--- Data supplied Enclosed Below ---

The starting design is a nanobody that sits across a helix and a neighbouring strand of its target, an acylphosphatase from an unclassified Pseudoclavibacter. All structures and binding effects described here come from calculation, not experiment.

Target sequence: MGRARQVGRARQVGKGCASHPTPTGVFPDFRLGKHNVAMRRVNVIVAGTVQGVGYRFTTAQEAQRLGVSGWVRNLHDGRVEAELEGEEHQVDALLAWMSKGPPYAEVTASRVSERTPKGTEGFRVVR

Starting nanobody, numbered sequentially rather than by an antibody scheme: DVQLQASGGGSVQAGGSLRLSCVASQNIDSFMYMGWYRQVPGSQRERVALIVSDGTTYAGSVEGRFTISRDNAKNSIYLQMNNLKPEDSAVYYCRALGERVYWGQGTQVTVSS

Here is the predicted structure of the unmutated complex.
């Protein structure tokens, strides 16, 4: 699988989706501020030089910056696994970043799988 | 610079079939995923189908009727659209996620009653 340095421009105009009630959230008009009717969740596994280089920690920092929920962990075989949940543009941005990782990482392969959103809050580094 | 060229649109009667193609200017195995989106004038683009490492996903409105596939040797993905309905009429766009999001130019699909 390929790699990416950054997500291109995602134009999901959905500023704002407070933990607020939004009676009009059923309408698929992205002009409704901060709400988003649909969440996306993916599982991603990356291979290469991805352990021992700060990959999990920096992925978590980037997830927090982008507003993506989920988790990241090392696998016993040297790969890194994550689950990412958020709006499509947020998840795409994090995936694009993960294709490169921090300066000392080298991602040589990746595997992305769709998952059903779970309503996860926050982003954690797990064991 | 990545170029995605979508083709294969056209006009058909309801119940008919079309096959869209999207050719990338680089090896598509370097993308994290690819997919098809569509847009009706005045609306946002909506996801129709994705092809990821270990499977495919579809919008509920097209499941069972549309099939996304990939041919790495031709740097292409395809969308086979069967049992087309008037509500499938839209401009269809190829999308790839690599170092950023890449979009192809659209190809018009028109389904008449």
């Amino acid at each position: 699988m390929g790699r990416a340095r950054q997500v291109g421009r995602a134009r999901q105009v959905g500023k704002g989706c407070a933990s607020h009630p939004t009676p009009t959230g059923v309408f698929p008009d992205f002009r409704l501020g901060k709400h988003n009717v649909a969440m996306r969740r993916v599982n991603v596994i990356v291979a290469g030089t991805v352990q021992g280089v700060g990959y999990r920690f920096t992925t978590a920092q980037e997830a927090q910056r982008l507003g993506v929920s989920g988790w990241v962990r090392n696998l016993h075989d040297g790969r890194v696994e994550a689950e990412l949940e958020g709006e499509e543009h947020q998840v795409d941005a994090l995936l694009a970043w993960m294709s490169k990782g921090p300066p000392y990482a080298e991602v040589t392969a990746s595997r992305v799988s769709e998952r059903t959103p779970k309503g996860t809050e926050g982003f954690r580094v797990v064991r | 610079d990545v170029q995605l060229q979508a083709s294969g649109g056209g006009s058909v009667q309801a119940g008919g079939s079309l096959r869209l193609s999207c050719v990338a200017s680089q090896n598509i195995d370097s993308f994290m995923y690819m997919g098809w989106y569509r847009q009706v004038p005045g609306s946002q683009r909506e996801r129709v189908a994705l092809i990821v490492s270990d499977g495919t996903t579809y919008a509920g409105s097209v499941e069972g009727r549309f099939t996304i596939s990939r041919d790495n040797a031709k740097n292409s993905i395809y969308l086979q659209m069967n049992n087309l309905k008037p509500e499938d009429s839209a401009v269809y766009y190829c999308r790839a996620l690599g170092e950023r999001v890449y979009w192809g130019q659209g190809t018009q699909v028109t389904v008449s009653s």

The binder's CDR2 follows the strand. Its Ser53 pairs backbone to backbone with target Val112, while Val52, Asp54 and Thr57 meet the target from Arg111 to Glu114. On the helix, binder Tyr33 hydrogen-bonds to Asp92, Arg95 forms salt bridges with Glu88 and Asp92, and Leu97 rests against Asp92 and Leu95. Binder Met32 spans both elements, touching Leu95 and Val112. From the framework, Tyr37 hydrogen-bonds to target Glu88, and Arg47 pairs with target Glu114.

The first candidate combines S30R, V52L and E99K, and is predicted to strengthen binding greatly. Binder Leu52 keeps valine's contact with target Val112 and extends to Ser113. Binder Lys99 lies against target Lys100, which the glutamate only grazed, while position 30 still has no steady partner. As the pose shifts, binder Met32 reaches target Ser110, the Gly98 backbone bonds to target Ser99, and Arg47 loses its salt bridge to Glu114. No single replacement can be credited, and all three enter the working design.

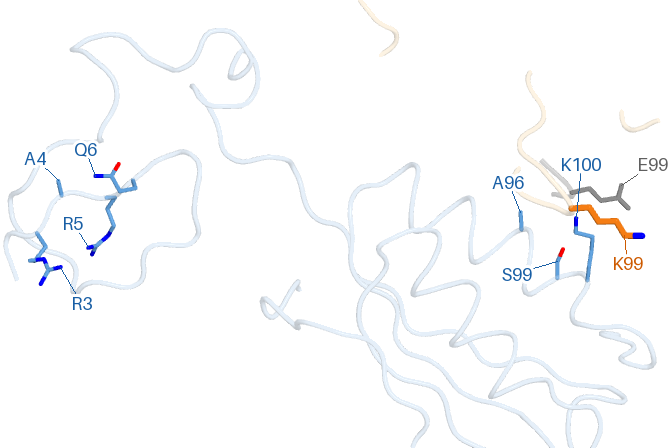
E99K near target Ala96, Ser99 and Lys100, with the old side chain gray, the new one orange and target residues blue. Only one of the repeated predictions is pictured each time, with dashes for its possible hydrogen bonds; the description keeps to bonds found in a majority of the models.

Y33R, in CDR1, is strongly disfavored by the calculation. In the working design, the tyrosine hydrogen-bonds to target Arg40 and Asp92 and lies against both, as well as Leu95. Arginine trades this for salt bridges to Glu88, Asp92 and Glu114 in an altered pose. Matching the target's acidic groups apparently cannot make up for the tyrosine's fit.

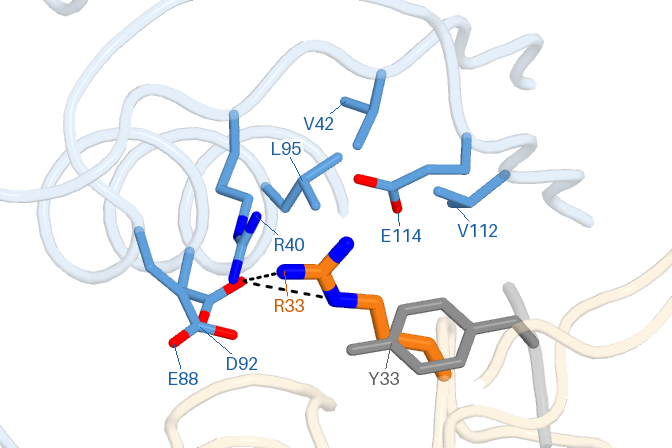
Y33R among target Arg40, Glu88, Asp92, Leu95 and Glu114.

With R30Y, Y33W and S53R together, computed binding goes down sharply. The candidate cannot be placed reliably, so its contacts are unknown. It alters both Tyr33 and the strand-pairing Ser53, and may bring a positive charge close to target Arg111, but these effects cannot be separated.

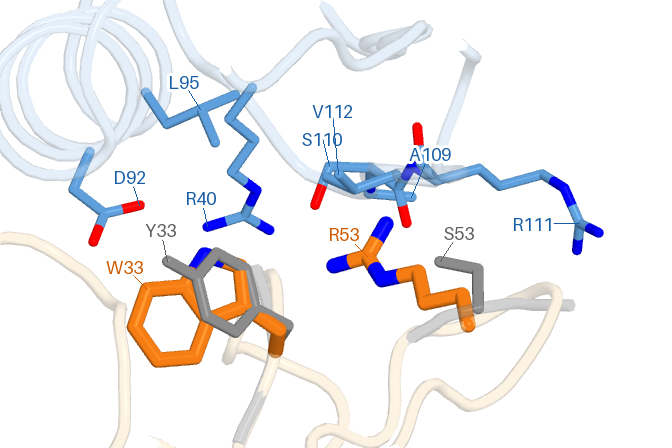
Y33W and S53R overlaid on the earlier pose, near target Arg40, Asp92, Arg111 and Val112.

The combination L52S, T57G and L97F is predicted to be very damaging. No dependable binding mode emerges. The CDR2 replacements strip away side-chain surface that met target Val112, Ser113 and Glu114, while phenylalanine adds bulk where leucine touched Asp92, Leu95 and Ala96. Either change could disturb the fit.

--- End of Enclosed Data supplied ---

Repeat, word for word, the lines from the start of the records to the line that contains "Here is the", both of them included, and no others.

The starting design is a nanobody that sits across a helix and a neighbouring strand of its target, an acylphosphatase from an unclassified Pseudoclavibacter. All structures and binding effects described here come from calculation, not experiment.

Target sequence: MGRARQVGRARQVGKGCASHPTPTGVFPDFRLGKHNVAMRRVNVIVAGTVQGVGYRFTTAQEAQRLGVSGWVRNLHDGRVEAELEGEEHQVDALLAWMSKGPPYAEVTASRVSERTPKGTEGFRVVR

Starting nanobody, numbered sequentially rather than by an antibody scheme: DVQLQASGGGSVQAGGSLRLSCVASQNIDSFMYMGWYRQVPGSQRERVALIVSDGTTYAGSVEGRFTISRDNAKNSIYLQMNNLKPEDSAVYYCRALGERVYWGQGTQVTVSS

Here is the predicted structure of the unmutated complex.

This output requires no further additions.